Rivoli’s attorney, David Kerrigan, urged the court to affirm the jury verdict and the trial court’s handling of the instructions. Kerrigan said the record showed more than mere unfair process and pointed to evidence the decision‑makers knew bid law required a fair, equal‑footed process and nonetheless acted in a way the jury could reasonably treat as deception or predetermination. Kerrigan summarized the legal test for bad faith, telling the panel the term “focus[es] on knowing and conscious wrongdoing.”
The parties also contested the damages award. Steven Ryan, arguing the city’s damages position, said Rivoli sought $4,600,000 in lost profits but the jury awarded $3,000,000 and the city’s expert testimony supported a substantially lower figure (counsel described an expert calculation of about $344,000, characterized in argument as approximately 2.5% profit on comparable work). Ryan urged the court to remand for a new trial on damages on the ground the $3,000,000 award lacked a rational basis in the record and rested on speculation.

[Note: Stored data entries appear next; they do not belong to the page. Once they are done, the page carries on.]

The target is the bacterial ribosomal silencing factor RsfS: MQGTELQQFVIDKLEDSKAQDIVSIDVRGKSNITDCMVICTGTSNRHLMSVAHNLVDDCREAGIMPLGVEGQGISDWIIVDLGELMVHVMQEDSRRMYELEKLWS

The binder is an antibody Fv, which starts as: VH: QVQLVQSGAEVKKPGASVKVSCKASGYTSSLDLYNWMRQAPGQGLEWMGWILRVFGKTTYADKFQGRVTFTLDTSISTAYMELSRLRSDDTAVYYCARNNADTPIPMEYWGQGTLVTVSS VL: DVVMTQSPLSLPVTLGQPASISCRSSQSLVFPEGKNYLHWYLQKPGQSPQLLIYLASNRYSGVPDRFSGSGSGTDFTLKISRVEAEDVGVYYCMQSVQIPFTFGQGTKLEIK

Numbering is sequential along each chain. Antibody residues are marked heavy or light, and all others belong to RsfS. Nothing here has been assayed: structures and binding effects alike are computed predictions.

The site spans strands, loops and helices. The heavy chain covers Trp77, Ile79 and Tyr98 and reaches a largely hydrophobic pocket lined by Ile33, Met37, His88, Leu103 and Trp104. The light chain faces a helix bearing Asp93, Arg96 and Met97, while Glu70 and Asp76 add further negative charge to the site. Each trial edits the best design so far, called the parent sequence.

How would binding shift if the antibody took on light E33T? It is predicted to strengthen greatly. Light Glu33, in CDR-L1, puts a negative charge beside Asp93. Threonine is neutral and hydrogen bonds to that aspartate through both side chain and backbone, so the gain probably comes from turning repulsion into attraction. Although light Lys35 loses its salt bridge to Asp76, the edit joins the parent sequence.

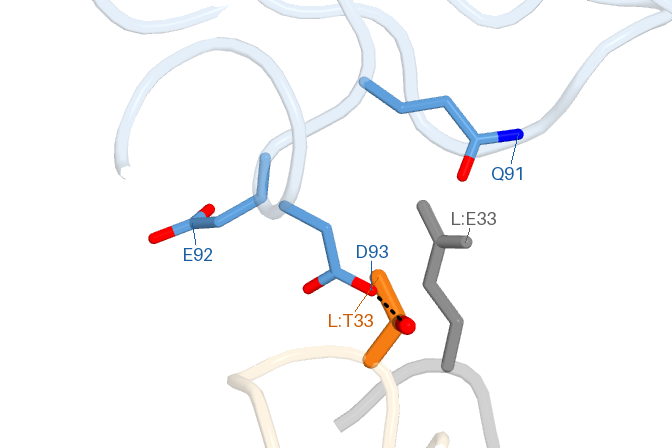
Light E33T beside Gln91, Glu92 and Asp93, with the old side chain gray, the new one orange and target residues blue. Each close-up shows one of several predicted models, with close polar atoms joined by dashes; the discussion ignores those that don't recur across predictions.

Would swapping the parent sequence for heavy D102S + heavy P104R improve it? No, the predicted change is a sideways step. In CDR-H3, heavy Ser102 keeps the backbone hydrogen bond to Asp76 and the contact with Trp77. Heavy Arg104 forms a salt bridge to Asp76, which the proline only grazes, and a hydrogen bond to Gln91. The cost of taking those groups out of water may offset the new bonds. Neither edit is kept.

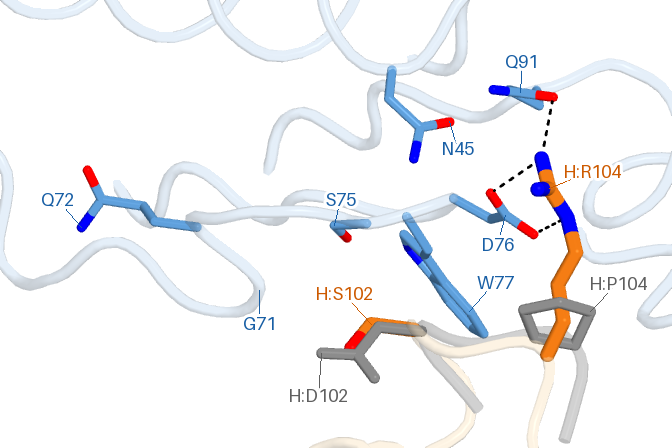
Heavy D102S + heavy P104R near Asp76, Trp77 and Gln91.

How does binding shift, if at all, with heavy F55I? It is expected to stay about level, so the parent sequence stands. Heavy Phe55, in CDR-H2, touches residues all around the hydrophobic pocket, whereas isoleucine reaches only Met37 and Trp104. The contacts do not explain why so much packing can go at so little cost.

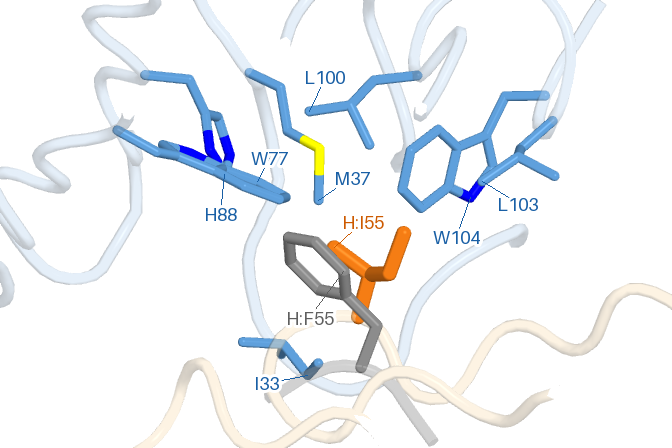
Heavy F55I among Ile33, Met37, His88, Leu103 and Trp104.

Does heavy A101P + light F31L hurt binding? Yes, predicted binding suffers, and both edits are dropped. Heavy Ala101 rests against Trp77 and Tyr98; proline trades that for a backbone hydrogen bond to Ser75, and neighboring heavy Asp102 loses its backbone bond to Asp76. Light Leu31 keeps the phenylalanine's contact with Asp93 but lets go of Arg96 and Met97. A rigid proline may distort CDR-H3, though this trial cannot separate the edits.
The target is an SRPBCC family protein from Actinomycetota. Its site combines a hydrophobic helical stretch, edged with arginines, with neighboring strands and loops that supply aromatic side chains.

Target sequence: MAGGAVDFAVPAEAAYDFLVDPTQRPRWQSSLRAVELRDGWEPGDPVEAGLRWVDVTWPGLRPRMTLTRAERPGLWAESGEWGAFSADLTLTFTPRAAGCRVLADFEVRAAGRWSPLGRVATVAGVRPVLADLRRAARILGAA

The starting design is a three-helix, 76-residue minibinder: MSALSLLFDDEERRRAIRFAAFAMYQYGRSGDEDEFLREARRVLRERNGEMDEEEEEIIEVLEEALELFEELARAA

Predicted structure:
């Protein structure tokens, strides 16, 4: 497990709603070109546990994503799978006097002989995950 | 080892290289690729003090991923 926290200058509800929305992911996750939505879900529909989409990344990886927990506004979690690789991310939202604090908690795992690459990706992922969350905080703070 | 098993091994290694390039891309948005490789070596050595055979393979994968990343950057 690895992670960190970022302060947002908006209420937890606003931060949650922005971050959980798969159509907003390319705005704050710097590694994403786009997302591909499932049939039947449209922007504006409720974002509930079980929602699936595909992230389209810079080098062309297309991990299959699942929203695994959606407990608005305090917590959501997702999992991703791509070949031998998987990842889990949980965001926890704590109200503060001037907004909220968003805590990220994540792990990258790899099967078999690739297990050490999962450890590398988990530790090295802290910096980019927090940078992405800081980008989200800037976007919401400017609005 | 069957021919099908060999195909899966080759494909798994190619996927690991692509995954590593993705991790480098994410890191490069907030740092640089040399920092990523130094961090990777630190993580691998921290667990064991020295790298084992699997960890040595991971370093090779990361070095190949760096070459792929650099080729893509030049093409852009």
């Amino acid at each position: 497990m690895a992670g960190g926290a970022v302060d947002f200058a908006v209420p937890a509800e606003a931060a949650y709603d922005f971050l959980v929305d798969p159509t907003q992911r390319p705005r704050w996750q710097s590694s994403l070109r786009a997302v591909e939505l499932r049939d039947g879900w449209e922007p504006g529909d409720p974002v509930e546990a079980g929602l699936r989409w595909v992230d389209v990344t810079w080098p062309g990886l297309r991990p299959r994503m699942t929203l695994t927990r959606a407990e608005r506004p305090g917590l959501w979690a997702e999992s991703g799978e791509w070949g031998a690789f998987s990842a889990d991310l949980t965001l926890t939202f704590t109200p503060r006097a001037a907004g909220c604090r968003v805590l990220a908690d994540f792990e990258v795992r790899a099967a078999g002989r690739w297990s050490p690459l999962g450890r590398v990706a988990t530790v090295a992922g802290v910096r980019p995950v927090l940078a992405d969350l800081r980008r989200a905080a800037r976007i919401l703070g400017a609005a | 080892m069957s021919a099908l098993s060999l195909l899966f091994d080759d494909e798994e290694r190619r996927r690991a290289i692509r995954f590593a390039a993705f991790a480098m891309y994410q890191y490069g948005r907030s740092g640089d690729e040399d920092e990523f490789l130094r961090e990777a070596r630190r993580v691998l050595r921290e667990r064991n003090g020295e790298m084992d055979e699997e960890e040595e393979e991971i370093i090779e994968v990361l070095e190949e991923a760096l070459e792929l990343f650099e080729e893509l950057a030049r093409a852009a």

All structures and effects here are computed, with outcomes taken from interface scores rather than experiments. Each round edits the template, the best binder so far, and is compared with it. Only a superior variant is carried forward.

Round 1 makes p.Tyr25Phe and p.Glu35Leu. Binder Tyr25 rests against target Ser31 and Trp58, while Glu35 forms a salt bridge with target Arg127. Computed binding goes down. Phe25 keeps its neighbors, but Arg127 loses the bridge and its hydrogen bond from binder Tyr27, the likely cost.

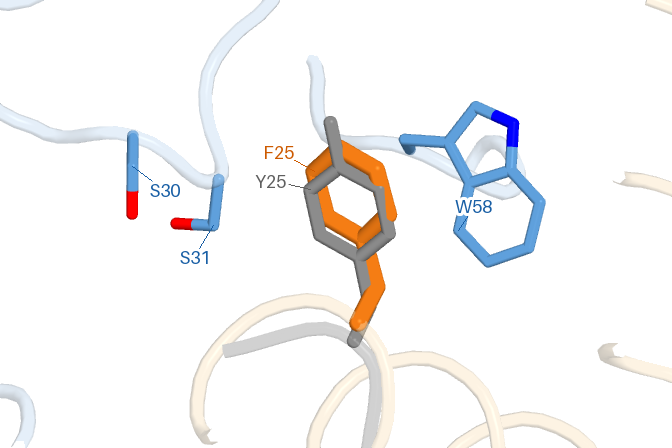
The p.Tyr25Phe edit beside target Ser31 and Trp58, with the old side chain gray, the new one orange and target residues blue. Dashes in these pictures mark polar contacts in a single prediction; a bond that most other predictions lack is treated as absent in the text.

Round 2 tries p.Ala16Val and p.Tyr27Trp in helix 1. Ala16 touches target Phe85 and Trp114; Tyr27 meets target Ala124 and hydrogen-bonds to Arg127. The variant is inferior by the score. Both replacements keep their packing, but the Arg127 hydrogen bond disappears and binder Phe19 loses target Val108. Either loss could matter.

Kerrigan responded that Rivoli presented project‑level evidence, including job registers and witness testimony, that could support the jury’s calculation and that financial statements relied upon by the city’s expert did not capture per‑job profitability. He told the panel there were multiple, non‑speculative ways the jury could have reached $3,000,000.

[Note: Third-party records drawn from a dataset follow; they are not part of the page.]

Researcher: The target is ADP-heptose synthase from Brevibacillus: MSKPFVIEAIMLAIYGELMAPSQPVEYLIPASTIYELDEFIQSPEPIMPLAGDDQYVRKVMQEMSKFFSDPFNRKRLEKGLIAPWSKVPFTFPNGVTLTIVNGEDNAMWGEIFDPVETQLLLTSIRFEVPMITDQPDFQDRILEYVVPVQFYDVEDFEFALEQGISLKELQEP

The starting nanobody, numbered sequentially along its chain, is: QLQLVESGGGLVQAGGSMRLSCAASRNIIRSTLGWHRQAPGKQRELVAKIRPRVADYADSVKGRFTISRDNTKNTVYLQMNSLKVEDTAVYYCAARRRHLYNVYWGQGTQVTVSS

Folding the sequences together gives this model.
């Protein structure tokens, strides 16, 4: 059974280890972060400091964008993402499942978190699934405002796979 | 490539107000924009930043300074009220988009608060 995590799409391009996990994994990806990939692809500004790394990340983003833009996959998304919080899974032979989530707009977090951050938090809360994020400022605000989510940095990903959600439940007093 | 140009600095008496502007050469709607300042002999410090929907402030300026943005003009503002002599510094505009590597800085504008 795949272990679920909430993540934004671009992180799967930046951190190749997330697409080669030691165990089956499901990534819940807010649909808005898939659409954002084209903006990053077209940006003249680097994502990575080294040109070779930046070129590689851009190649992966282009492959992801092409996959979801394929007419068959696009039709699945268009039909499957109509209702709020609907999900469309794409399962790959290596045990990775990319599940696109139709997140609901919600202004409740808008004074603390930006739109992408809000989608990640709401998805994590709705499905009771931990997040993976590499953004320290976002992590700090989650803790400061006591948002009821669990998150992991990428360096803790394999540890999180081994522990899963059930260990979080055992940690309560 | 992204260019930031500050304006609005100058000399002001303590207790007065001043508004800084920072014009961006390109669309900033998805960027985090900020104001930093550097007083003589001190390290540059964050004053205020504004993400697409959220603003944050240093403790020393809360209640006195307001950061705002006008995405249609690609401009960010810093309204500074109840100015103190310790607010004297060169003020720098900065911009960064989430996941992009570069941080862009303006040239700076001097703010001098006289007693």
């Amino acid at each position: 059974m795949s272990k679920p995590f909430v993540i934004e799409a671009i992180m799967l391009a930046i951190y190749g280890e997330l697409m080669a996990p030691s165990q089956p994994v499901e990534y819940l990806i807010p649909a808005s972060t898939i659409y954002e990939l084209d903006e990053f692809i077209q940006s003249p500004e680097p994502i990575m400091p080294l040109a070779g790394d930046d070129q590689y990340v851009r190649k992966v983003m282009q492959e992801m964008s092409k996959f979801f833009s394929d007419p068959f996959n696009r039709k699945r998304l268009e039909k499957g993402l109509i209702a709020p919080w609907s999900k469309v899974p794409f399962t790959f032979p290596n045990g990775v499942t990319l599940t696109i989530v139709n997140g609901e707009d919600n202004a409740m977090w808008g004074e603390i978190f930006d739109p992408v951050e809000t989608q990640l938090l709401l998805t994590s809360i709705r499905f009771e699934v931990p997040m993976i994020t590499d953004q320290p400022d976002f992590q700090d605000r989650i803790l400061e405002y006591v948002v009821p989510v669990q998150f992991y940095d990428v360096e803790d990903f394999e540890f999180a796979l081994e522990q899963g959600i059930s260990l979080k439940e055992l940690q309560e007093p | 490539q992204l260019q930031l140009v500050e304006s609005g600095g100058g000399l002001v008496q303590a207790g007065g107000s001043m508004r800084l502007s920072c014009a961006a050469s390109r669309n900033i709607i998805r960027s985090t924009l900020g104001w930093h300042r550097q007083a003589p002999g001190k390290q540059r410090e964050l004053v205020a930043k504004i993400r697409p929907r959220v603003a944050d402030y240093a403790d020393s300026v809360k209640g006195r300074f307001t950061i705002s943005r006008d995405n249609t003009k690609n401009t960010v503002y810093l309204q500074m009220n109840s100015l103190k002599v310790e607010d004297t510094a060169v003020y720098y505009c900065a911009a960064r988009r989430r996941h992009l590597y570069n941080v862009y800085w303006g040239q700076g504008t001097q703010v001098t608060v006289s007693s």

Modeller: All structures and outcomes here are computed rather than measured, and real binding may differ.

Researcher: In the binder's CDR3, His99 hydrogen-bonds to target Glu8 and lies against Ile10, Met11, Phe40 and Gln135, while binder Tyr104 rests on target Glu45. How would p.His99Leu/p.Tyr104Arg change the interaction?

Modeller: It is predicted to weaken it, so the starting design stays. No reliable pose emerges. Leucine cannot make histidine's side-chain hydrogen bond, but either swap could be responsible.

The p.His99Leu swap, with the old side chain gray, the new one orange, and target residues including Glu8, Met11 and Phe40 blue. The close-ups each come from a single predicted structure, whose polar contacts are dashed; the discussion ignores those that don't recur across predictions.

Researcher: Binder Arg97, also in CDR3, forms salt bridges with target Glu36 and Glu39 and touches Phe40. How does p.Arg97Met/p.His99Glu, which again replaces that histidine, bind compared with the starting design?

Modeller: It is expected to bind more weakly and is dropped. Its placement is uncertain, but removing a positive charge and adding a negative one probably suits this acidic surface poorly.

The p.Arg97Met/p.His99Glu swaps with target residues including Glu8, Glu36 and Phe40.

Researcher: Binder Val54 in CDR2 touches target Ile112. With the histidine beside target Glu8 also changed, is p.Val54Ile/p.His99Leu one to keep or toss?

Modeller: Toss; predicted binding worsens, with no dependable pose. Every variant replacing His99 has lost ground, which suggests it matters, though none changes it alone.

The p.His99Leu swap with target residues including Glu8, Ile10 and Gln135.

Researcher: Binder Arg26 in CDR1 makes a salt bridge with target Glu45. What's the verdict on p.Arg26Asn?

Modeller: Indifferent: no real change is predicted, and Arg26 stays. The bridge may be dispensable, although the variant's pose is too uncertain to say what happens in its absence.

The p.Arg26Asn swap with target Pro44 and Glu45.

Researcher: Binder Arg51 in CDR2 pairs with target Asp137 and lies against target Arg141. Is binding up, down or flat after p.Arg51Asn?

Panel members questioned counsel about technical matters of evidence and procedure, including the meaning and use of the abbreviations JMOL and JNOV, the interplay of presumptions and burdens of proof under Massachusetts civilian evidentiary standards, and the weight to be given to attorney general bid‑protest decisions versus judicial precedent. Counsel debated precedent and administrative decisions cited in briefing, including the 1939 Slocum v. Medford decision, a 2012 SJC decision in Bar v. Holliston, recent attorney general bid protest decisions (including one styled in argument as GEG Construction v. Town of Longmeadow), and this court’s prior decisions in Robin Hope Industries, Bradford & Bigelow, and Northeast Reclamation (all cited by counsel during argument).
After extended questioning and argument on both liability and damages, Chief Justice Amy Blake told counsel the matter would be taken under advisement. No decision was announced from the bench.
The appeals court’s forthcoming opinion will resolve whether the presumption of good faith should have been instructed, whether the jury’s bad‑faith finding was supported by sufficient evidence, and whether the $3,000,000 lost‑profits award must be vacated or remanded for a new trial.